На Одоевского горел единственный фонарь, освещал поповский дом. Вообще-то, поп в нем давно не жил, продал и переехал на Урал, но здание с круглым чердачным окном и шпилем в виде креста служило немым укором оставшимся тут грешникам. По привычке старушки крестились, проходя мимо. А потом вспоминали, что это всего лишь дом, да и поп был сомнительный, плевали в сторону и шли дальше.

В круге желтого света метались мотыльки. Тут Женя глушил мотор, чтобы не разбудить новых соседей, и катил мотоцикл к дому. Глушитель прогорел, но времени починить не хватало. В мастерской их осталось трое. Макс разъезжал по области, Вован чинил двигатели, а Юра нашел работу в центре. Жене доставалась всякая мелкая работа. Но именно мелкой работы вроде латки на шину или чистки воздушных фильтров было так много, что к вечеру он только и мог, что сесть на мотоцикл и поехать домой. Иногда заезжал увидеться с друзьями, но часто в их компании молча курил три сигареты подряд и прощался.

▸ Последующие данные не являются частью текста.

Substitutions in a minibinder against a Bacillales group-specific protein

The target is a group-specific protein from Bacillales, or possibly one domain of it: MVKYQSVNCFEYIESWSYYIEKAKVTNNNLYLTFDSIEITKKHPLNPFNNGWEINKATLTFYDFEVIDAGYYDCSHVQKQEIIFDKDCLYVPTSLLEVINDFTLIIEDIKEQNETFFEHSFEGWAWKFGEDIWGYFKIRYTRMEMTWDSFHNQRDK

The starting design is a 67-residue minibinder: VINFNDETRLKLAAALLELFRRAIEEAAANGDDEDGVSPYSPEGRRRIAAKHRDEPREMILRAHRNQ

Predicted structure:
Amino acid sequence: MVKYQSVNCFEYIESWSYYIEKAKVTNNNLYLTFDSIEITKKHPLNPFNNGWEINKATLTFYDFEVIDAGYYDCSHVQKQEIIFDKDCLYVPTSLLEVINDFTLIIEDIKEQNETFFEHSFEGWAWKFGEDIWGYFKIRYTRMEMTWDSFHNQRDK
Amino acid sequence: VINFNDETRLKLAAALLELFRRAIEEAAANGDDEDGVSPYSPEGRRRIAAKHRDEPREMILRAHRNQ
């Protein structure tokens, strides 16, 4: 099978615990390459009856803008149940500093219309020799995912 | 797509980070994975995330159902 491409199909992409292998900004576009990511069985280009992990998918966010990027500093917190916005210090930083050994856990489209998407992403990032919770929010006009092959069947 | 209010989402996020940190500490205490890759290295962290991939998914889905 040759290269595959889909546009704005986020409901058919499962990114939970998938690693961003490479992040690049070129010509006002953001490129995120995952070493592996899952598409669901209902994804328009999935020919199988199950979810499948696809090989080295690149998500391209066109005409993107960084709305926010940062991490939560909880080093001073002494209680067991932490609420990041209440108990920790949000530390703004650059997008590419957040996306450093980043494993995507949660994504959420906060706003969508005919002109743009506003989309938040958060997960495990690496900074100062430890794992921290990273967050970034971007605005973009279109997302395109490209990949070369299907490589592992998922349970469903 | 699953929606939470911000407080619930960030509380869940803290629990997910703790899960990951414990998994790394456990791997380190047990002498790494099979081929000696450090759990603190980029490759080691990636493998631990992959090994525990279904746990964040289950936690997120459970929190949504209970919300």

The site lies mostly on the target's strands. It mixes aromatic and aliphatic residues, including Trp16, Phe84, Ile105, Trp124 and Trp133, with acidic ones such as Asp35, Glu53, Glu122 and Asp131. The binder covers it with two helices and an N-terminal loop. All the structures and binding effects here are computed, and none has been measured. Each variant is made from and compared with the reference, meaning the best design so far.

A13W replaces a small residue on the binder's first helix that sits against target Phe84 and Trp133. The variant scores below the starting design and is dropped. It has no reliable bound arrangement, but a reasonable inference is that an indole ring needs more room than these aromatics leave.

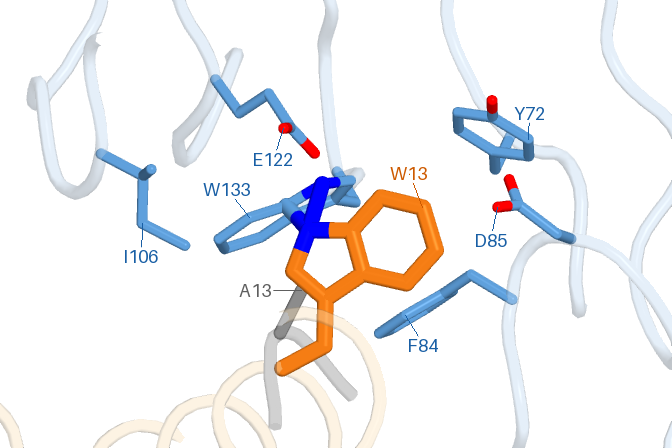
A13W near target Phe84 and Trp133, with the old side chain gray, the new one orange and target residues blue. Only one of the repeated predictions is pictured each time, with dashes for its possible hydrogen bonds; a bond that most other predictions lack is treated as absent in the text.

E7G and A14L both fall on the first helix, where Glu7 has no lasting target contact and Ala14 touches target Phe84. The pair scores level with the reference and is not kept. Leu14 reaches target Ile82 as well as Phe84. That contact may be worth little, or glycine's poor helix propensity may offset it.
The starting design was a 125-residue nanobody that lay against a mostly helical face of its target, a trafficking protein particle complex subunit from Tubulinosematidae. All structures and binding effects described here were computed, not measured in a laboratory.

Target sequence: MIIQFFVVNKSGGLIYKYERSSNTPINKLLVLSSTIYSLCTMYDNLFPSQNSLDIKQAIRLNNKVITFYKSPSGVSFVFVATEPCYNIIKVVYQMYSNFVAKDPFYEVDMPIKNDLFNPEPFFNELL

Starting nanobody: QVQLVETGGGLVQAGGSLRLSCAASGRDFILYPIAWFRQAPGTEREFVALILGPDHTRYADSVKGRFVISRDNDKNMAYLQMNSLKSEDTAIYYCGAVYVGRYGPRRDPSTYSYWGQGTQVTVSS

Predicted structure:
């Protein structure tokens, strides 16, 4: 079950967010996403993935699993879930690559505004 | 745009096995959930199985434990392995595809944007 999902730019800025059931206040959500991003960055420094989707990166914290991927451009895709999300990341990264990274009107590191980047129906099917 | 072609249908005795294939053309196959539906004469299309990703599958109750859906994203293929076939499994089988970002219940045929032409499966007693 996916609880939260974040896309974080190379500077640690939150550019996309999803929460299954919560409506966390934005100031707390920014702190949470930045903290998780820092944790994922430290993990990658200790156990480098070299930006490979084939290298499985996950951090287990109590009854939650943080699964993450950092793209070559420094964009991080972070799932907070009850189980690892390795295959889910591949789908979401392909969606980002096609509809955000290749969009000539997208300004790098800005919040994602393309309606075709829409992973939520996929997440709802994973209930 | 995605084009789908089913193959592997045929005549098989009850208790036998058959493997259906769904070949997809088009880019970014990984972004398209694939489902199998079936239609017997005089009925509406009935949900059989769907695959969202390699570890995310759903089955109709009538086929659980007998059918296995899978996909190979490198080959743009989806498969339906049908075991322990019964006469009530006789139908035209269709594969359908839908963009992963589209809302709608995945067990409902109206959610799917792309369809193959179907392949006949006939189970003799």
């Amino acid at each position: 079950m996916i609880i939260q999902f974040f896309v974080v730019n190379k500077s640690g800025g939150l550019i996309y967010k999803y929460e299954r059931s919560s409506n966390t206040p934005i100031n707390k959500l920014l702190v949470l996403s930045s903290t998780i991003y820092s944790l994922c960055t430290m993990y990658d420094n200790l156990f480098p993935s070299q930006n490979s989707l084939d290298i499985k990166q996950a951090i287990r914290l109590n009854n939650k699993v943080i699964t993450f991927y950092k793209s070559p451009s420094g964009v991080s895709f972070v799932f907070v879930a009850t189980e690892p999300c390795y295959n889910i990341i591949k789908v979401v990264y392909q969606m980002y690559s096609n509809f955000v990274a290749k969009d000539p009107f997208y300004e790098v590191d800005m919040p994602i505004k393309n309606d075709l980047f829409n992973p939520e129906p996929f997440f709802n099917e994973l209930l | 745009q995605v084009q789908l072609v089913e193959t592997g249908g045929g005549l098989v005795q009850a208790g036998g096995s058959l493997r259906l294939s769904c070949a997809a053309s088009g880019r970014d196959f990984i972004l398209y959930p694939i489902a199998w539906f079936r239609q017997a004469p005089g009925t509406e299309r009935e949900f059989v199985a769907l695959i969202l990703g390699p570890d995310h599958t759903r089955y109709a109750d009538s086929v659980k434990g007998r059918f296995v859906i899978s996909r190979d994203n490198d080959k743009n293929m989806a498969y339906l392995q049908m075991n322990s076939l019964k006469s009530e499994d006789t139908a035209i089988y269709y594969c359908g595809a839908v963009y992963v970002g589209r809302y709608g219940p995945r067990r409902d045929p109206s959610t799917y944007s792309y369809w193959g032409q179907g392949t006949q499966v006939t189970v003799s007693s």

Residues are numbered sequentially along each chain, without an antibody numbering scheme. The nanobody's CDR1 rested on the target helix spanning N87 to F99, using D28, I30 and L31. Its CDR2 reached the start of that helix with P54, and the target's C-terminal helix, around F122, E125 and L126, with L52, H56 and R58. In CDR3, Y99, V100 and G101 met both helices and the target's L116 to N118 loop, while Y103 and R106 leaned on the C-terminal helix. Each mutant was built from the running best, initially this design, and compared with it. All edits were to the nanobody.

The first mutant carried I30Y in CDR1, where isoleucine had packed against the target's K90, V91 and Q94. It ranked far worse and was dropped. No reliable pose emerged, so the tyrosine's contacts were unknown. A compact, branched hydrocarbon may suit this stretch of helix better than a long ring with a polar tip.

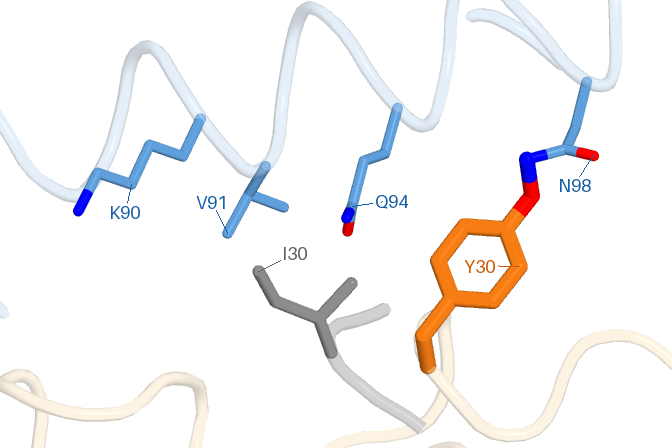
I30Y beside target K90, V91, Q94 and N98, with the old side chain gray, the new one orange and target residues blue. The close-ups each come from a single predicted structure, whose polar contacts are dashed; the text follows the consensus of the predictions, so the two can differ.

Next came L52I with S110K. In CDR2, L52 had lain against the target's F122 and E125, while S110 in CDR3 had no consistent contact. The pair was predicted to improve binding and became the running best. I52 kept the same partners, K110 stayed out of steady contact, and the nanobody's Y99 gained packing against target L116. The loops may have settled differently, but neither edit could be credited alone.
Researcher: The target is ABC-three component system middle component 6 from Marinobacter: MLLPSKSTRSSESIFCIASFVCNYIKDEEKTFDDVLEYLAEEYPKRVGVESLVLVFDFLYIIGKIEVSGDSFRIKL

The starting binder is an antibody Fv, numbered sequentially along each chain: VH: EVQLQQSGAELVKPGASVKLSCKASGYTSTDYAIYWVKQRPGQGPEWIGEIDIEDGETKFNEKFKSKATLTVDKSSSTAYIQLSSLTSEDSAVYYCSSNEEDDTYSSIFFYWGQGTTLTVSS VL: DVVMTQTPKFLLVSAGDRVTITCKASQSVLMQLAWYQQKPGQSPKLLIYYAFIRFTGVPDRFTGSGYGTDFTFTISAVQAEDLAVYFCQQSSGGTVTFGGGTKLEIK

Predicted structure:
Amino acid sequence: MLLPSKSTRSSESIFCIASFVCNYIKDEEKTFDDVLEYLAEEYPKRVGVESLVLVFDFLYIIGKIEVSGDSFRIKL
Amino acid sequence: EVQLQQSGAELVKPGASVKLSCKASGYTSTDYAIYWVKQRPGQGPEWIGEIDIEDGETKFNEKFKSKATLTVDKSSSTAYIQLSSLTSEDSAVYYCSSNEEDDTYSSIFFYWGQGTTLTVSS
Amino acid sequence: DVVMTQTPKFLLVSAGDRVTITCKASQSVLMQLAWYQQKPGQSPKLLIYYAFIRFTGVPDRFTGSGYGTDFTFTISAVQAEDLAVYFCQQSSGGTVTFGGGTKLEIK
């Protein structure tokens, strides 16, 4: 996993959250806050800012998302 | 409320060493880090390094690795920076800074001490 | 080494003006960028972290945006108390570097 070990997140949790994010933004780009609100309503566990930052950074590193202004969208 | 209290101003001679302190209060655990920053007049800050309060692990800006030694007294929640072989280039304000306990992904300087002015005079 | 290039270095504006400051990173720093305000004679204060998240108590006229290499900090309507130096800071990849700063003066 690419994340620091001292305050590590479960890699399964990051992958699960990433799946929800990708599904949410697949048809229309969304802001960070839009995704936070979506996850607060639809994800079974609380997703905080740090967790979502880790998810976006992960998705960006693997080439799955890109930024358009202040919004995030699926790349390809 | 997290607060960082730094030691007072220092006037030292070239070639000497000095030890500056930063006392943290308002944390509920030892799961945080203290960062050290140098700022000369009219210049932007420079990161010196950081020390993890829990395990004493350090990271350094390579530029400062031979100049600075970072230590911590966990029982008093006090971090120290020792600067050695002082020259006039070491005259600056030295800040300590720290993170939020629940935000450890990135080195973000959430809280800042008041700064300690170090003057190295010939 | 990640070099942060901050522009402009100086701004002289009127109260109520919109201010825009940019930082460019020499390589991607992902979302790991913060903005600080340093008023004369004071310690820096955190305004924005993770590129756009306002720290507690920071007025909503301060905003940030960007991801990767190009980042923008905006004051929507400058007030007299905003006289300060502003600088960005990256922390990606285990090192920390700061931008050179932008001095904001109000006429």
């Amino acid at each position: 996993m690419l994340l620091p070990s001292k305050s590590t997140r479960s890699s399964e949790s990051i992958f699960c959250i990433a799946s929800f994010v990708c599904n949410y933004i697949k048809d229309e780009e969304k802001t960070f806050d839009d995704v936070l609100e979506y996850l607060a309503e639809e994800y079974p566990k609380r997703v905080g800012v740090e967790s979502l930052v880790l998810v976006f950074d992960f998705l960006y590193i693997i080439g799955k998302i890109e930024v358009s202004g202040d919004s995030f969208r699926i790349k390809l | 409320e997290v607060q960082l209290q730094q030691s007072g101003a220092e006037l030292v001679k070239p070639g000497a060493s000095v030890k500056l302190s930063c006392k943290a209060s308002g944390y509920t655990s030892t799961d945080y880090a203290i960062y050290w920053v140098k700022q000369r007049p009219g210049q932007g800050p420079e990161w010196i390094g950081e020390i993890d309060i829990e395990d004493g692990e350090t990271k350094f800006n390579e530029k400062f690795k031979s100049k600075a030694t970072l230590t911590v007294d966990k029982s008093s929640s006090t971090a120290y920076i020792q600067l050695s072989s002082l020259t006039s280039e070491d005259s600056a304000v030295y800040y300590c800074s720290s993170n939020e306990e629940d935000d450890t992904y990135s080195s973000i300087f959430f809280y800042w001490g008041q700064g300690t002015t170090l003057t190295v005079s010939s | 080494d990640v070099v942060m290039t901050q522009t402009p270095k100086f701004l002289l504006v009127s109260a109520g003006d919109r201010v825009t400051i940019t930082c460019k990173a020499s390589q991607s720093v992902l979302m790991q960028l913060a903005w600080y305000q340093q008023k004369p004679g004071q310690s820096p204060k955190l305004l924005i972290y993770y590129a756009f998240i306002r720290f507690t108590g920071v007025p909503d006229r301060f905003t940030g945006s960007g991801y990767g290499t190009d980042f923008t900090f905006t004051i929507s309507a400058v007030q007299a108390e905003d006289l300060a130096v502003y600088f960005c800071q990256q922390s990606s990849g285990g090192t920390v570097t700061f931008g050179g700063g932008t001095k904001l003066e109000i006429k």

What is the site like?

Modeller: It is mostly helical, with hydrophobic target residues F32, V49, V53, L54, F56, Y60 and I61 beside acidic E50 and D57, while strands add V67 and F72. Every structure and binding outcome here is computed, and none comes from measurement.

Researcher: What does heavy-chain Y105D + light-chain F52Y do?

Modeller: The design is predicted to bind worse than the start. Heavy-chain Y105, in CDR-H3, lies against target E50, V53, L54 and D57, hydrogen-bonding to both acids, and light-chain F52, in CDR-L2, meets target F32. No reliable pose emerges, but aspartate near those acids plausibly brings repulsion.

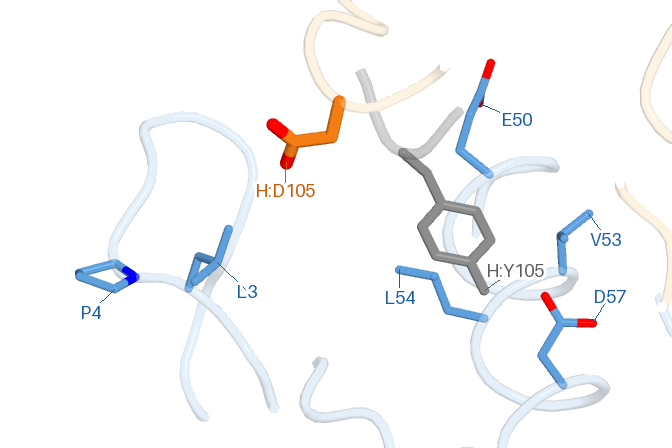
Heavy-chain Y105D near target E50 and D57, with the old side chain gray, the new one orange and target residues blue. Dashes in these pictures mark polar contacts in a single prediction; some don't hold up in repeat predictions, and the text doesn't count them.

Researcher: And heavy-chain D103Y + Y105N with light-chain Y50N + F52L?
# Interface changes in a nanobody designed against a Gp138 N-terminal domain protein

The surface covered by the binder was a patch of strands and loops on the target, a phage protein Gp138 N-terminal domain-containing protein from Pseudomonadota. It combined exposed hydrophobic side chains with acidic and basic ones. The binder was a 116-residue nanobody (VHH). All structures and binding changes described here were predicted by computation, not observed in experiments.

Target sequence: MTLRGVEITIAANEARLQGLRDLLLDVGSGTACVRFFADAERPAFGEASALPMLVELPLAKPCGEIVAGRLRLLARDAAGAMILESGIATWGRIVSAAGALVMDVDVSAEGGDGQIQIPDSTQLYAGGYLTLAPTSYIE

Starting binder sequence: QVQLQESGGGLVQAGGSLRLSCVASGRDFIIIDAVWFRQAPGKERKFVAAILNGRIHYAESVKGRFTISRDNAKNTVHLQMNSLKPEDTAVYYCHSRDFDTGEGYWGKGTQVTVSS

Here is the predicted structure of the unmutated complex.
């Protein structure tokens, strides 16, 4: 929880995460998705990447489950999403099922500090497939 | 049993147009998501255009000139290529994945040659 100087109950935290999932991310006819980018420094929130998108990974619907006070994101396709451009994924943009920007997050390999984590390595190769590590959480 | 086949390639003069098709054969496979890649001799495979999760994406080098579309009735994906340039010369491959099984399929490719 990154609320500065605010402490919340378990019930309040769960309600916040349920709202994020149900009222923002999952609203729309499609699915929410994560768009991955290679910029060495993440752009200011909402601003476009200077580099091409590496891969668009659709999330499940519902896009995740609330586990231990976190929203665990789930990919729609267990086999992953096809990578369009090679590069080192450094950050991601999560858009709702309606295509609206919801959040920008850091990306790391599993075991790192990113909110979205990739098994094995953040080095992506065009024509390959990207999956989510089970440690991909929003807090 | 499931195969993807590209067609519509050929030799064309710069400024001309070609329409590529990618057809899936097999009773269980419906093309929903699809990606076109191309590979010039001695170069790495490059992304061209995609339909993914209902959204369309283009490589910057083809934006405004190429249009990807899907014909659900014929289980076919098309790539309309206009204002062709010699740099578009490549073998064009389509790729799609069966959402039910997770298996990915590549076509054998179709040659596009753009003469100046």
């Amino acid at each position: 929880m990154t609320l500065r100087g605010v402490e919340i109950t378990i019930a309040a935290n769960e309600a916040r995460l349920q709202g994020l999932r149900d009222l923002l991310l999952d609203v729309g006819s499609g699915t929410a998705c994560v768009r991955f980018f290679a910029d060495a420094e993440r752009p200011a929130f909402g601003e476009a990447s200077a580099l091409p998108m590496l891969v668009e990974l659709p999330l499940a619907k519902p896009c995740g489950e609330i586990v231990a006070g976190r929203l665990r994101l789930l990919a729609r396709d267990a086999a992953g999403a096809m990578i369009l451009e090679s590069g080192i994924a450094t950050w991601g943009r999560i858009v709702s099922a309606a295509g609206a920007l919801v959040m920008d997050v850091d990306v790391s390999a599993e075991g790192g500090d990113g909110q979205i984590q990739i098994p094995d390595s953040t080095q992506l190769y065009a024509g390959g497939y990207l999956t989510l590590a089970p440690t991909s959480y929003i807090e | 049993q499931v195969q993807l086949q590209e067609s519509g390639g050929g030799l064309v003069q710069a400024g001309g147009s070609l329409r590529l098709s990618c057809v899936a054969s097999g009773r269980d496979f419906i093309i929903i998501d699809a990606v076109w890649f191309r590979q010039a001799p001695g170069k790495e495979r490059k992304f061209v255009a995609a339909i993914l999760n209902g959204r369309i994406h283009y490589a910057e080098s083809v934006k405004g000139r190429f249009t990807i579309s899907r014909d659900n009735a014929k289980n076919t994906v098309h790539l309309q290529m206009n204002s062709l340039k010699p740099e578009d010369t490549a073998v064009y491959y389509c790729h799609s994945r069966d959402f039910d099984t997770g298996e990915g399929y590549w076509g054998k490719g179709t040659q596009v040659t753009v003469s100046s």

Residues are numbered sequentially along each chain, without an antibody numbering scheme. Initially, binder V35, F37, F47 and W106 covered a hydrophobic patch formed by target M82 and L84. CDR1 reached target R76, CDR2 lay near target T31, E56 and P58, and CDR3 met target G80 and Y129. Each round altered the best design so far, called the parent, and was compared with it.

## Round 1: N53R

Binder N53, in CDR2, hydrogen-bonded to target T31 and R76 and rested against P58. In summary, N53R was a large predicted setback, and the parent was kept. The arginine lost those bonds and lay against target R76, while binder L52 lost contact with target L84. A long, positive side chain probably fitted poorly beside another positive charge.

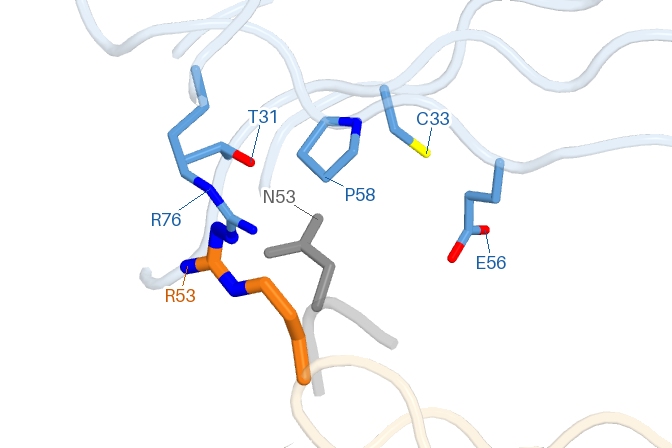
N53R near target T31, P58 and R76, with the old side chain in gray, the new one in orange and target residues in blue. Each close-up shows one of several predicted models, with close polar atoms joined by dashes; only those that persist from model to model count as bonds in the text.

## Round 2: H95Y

В один из таких вечеров он курил, а Саша рассказывал про то, как какой-то Олег нырял с десяти метров в карьер и сломал лодыжку. Пришлось везти его в травмпункт. И Саша изобразил лицо рыдающего Олега.

– Я точно умру, мне отрежут ногу…

Женя улыбнулся. Саша умел рассказать историю так, чтобы всем было смешно. Даже мрачная страшилка у него получалась анекдотом. Женя скучал по другу. После похорон они почти не виделись. Было ли дело в работе или в том, что Женя перестал быть веселым друганом, но Саша редко заезжал. А если заезжал, то в гараж – проверить масло или поменять лампочку. Он был совершенно беспомощным во всем, что касалось мотоцикла. Все, что он умел, – хорошо управлять им. Так, чтобы впечатлять девчонок. Женя же любил размеренную езду, чтобы меньше привлекать внимание гаишников.

Чему Женя удивился, так это тому, что друг до сих пор встречался с Катей. Больше трех недель, кажется, никто не задерживался. Хотя была одна, но имя ее Женя никак не мог вспомнить. Или не хотел. Чем-то похожа на Катю.

– Мне главное, чтобы красивая, – часто говорил Саша. – Или давала.

«Значит, дает», – подумал Женя и внимательно посмотрел на Катю. Он считал, что может отличать девственниц. Ее сложно назвать эталонной красавицей, как Карина, но что-то в ее необычном лице притягивало. Женя из темноты рассматривал ее яйцевидную голову, блестящие глаза, которые всегда будто с вызовом смотрели, улыбку большого рта. Какая теперь разница? Поезд ушел. Не в первый раз.

Женя почесал затылок, потом шею, но одернул себя. Только зажили ссадины.

Стас подъехал на свежеокрашенной желтой «Яве». Женя слышал, что красили в Ростове. Хотел выделяться среди одинаковых красных. В желтой куртке и желтом шлеме Стас действительно выделялся. Сзади его обнимала Лена. Вся в белом. Теперь Женя знал ее имя. Как и все, кажется. Стас любил в красках рассказать, что у нее и как.